We walk until the bones in our feet feel smashed. Then we walk some more.
The fields are hot, the roads cracked and dusty. I stop at the side of
the road - my hands dig gingerly around a patch of blackberries. The berry
smooth and shiny, the fruit sour and refreshing. This is the first food
and water we have indulged in since the morning, when we gorged on bread
We are walking towards Duncan's wooden boat shop, at last. We near Raphael's
dream. We don't have enough gas in the car to drive, so we bring our water
bottles and keys and follow the folded, crumpled map he had photocopied
from a book in the Duncan library that morning.

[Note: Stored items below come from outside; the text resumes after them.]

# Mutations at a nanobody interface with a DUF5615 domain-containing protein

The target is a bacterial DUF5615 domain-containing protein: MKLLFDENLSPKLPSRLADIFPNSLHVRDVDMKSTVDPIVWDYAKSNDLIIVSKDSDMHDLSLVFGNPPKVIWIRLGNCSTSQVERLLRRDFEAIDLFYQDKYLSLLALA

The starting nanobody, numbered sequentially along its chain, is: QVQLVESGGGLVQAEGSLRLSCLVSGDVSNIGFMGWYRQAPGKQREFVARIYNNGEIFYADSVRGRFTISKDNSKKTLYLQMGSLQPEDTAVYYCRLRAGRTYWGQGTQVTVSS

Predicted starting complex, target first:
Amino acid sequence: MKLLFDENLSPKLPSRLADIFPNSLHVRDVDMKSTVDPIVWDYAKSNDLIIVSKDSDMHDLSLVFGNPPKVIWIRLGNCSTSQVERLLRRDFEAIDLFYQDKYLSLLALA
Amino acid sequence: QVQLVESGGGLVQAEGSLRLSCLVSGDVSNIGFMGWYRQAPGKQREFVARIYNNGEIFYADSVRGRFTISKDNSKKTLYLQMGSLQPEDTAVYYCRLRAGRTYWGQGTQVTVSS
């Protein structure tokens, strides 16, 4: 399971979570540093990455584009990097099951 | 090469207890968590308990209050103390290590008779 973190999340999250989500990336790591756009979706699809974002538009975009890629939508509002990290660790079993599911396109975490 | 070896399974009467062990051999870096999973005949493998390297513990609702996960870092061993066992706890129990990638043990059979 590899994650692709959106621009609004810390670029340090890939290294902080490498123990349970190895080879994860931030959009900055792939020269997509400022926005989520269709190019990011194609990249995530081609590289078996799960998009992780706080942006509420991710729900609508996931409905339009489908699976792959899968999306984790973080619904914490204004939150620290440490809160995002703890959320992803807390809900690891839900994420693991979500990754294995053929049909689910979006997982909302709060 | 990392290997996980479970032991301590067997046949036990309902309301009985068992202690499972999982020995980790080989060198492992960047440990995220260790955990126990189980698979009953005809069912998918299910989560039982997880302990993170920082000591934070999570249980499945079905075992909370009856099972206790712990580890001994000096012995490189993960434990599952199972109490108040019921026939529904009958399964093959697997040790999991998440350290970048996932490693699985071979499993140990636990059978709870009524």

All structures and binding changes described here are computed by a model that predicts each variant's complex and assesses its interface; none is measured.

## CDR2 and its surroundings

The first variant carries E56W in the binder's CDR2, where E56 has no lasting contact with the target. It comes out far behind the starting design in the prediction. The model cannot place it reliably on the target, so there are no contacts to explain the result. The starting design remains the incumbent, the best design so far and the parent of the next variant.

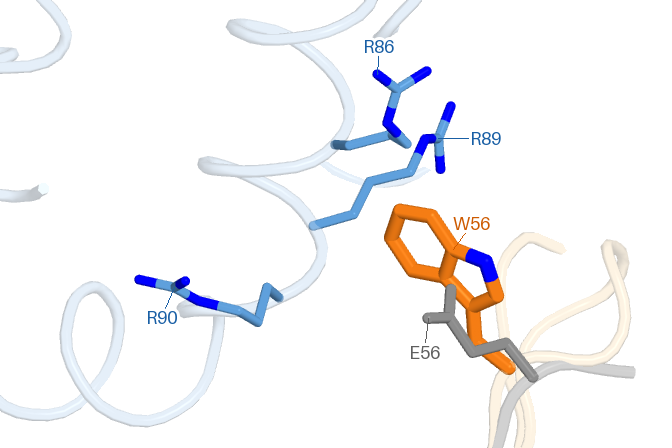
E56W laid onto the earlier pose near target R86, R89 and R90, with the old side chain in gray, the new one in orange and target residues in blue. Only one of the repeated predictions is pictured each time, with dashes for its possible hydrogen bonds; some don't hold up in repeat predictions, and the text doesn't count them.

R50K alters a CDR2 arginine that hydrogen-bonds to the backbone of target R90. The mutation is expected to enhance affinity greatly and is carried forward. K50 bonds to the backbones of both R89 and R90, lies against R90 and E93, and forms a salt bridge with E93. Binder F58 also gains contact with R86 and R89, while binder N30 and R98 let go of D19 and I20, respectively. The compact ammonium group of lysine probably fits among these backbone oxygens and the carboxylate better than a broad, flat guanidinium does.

"Why don't we hitch a ride, Raphael?" I am exhausted, it has been 2 hours
of straight walking, and I don't know when the end is near.
"Even if we had gas, I wouldn't want you to drive me. It wouldn't be a
pilgrimage if we drove."
I pee behind one of the bigger thorny patches that shelter us from passing
vehicles. I like having my wash closet be the great outdoors. I feel free,
natural. I am frustrated I wasn't born a man - they have it easier. My
bladder is smaller - I need to pee more frequently. I can so easily get
caught with my pants down, a full moon, so to speak, whereas that only
happens once a day, at most, with a man. And with people all around us
- people, people everywhere, and not a penny to my name - I am frustrated
and scared that I will get caught.
A crow flies overhead. Lands on the distant telephone wire.
"I want to start walking again. Quit fooling around over here."
My mistake was to feed Raphael most of the berries I had plucked. My maternal
instincts always betrayed my own survival, although they brought about
a certain peace and contentment.
Raphael walks off, a steady stride, ahead of me. I pull up my pants and
high tail after him.
I was always getting distracted. Not around the people we'd meet - it
was then that I would almost shut off completely, because I could sense
the impending bullshit and the auras that were not whole, but when I was
alone with him. Later I realize this is codependence. But I am happy in
my feeling of one-ness, of symbiosis, with my mate, and I am able to let
my guard down and let a diffuse awareness take over me.